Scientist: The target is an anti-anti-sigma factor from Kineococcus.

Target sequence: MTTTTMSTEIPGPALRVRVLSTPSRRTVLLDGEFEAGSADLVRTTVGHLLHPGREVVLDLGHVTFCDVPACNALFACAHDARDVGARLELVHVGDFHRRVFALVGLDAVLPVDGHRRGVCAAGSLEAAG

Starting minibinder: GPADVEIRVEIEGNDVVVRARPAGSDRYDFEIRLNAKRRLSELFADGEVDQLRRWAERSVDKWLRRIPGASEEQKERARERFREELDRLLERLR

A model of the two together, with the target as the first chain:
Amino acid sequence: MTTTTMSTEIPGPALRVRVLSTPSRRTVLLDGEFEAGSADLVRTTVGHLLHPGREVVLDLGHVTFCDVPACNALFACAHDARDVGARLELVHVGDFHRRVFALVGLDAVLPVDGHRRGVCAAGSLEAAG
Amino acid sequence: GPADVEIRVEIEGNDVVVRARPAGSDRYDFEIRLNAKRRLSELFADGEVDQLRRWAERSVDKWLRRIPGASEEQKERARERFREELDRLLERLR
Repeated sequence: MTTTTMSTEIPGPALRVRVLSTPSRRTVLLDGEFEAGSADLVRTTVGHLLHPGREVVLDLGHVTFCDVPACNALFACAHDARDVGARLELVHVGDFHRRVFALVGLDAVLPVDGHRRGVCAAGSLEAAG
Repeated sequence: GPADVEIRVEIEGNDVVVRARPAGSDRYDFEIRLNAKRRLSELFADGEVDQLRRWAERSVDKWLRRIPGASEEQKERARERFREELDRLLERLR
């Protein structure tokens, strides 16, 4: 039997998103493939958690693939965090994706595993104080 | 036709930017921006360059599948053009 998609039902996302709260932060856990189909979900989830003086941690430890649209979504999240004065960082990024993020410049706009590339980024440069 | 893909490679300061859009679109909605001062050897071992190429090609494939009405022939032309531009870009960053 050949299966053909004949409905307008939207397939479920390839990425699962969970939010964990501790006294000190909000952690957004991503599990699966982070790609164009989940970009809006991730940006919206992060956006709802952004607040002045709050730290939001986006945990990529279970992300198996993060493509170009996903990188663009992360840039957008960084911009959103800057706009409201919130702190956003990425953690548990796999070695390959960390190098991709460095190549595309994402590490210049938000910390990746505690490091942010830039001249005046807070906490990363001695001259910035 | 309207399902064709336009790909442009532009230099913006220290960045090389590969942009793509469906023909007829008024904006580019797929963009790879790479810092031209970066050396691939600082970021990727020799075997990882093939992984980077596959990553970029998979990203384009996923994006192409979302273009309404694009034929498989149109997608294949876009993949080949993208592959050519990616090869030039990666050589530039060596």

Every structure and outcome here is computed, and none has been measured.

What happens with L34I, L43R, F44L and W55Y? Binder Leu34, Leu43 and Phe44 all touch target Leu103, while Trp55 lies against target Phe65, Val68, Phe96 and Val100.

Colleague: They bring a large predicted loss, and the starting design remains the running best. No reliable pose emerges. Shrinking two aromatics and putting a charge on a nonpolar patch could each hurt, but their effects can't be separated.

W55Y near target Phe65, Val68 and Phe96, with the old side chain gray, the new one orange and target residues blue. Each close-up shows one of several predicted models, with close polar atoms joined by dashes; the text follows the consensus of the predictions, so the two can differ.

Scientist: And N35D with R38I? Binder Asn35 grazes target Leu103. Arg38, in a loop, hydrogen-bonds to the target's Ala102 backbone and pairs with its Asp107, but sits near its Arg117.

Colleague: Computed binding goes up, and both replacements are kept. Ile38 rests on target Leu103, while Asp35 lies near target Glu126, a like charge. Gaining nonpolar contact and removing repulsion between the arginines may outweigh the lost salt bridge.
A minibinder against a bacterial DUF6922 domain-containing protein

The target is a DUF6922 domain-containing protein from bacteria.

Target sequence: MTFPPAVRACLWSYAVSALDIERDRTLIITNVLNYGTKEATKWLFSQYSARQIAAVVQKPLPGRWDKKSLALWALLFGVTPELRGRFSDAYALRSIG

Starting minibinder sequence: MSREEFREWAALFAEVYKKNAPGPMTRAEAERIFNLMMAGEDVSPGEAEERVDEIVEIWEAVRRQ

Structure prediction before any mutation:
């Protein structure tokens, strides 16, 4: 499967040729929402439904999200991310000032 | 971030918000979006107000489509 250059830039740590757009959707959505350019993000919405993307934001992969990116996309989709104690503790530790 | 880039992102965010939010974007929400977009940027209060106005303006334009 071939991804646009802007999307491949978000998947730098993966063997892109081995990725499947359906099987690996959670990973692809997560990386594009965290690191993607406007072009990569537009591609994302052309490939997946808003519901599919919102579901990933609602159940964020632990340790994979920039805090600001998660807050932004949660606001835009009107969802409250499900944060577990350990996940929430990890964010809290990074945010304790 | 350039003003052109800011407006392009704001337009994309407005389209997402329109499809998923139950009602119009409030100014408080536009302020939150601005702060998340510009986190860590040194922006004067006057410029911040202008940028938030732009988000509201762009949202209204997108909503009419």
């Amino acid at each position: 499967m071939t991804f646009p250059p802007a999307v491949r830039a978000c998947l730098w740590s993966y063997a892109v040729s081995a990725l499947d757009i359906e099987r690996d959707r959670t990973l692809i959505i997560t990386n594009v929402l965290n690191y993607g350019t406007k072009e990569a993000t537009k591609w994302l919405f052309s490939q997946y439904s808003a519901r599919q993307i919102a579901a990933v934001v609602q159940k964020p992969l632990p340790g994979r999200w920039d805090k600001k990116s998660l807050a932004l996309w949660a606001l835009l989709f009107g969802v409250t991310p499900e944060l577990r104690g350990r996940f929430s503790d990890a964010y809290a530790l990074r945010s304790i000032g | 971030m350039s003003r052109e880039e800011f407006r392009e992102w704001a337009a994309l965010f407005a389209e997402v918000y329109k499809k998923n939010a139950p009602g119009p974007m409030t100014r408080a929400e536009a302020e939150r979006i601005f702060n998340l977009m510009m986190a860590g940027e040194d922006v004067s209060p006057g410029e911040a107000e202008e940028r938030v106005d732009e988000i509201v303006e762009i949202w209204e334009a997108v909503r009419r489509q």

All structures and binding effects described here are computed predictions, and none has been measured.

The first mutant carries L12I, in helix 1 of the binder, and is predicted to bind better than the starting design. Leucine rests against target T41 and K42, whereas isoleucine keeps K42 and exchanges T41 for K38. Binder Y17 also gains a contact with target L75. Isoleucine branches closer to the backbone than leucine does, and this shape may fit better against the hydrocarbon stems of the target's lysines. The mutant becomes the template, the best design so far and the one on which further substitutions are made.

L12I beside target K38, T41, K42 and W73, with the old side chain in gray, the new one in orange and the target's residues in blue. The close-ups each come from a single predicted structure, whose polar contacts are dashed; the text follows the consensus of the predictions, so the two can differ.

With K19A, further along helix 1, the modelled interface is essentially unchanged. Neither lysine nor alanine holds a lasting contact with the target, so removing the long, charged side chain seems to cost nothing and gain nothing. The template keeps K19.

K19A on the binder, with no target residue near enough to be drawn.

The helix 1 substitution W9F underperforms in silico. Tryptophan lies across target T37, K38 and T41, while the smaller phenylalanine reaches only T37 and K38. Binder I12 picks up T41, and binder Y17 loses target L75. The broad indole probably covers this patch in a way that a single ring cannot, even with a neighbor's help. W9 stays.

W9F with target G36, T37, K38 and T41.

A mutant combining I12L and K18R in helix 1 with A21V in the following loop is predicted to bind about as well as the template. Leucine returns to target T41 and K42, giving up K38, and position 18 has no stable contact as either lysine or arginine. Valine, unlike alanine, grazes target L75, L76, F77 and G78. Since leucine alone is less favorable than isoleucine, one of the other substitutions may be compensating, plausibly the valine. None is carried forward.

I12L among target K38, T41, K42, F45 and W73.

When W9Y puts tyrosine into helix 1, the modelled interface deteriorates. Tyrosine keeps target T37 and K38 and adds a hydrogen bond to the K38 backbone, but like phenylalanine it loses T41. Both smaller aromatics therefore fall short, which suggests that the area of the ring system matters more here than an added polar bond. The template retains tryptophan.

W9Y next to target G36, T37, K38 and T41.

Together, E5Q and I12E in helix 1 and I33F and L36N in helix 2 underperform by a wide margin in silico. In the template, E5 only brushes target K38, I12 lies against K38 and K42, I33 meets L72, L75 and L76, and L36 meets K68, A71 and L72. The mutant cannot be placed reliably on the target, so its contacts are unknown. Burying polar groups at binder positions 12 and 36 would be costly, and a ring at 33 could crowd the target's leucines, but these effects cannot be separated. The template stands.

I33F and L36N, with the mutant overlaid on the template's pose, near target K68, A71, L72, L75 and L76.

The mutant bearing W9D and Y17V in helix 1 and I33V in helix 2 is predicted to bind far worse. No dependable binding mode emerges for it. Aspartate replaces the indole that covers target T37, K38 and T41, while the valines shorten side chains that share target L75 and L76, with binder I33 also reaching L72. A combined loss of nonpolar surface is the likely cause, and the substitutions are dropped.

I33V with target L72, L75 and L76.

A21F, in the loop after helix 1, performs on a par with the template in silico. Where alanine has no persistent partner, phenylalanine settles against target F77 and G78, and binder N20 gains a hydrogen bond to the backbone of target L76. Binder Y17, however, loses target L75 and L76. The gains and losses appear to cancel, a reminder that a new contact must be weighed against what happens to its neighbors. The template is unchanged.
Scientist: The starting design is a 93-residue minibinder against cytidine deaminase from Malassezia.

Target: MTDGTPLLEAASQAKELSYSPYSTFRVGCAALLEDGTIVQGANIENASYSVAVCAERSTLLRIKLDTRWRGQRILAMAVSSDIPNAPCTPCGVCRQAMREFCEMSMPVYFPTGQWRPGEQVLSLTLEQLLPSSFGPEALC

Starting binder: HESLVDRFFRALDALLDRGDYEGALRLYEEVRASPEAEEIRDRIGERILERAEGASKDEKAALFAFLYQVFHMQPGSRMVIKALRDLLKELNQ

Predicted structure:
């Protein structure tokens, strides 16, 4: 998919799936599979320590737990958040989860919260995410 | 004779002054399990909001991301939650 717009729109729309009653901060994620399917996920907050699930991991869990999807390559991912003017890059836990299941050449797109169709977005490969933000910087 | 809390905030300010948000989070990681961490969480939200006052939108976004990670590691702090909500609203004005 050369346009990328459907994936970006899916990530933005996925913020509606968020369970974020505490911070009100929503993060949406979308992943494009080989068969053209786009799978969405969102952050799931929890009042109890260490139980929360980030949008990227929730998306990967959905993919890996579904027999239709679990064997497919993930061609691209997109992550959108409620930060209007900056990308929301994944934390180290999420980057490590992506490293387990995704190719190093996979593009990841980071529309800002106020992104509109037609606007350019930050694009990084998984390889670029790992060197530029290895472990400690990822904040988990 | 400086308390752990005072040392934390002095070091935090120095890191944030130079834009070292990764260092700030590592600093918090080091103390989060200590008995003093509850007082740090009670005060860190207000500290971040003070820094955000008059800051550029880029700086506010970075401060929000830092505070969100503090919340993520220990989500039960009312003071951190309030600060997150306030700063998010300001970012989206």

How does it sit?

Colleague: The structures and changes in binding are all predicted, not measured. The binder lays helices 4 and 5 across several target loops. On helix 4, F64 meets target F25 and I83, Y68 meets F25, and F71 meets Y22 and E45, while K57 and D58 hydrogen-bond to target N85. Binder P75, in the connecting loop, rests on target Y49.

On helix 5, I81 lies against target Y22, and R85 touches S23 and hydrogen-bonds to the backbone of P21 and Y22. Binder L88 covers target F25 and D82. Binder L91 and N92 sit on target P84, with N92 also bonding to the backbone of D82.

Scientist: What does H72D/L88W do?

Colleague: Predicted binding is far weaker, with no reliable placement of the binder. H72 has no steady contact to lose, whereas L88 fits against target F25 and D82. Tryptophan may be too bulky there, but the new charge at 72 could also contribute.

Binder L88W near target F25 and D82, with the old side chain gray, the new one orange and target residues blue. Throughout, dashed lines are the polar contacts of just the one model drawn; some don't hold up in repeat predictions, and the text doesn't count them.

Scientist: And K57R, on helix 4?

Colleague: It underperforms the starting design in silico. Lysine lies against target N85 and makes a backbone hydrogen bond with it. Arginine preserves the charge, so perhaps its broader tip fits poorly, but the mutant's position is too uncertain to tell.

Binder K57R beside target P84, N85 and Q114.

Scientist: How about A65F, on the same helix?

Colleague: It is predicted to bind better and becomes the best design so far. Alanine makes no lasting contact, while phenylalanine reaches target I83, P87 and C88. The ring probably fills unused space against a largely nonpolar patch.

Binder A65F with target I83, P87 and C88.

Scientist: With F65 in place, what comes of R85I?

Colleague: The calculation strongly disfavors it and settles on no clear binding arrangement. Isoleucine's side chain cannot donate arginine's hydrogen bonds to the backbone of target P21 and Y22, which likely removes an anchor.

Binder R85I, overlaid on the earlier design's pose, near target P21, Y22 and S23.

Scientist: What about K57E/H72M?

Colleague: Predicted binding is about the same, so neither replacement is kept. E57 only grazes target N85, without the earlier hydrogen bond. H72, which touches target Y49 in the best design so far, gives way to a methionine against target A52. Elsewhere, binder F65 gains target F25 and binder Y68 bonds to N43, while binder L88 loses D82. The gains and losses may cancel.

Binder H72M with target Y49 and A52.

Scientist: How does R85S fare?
▬▬▬
## How to complete this task
Starting with the line with "Every structure and" above and going on through the line with "What happens with", transcribe every line exactly, both ends included, and add nothing.

## Answer to this task
Every structure and outcome here is computed, and none has been measured.

What happens with L34I, L43R, F44L and W55Y? Binder Leu34, Leu43 and Phe44 all touch target Leu103, while Trp55 lies against target Phe65, Val68, Phe96 and Val100.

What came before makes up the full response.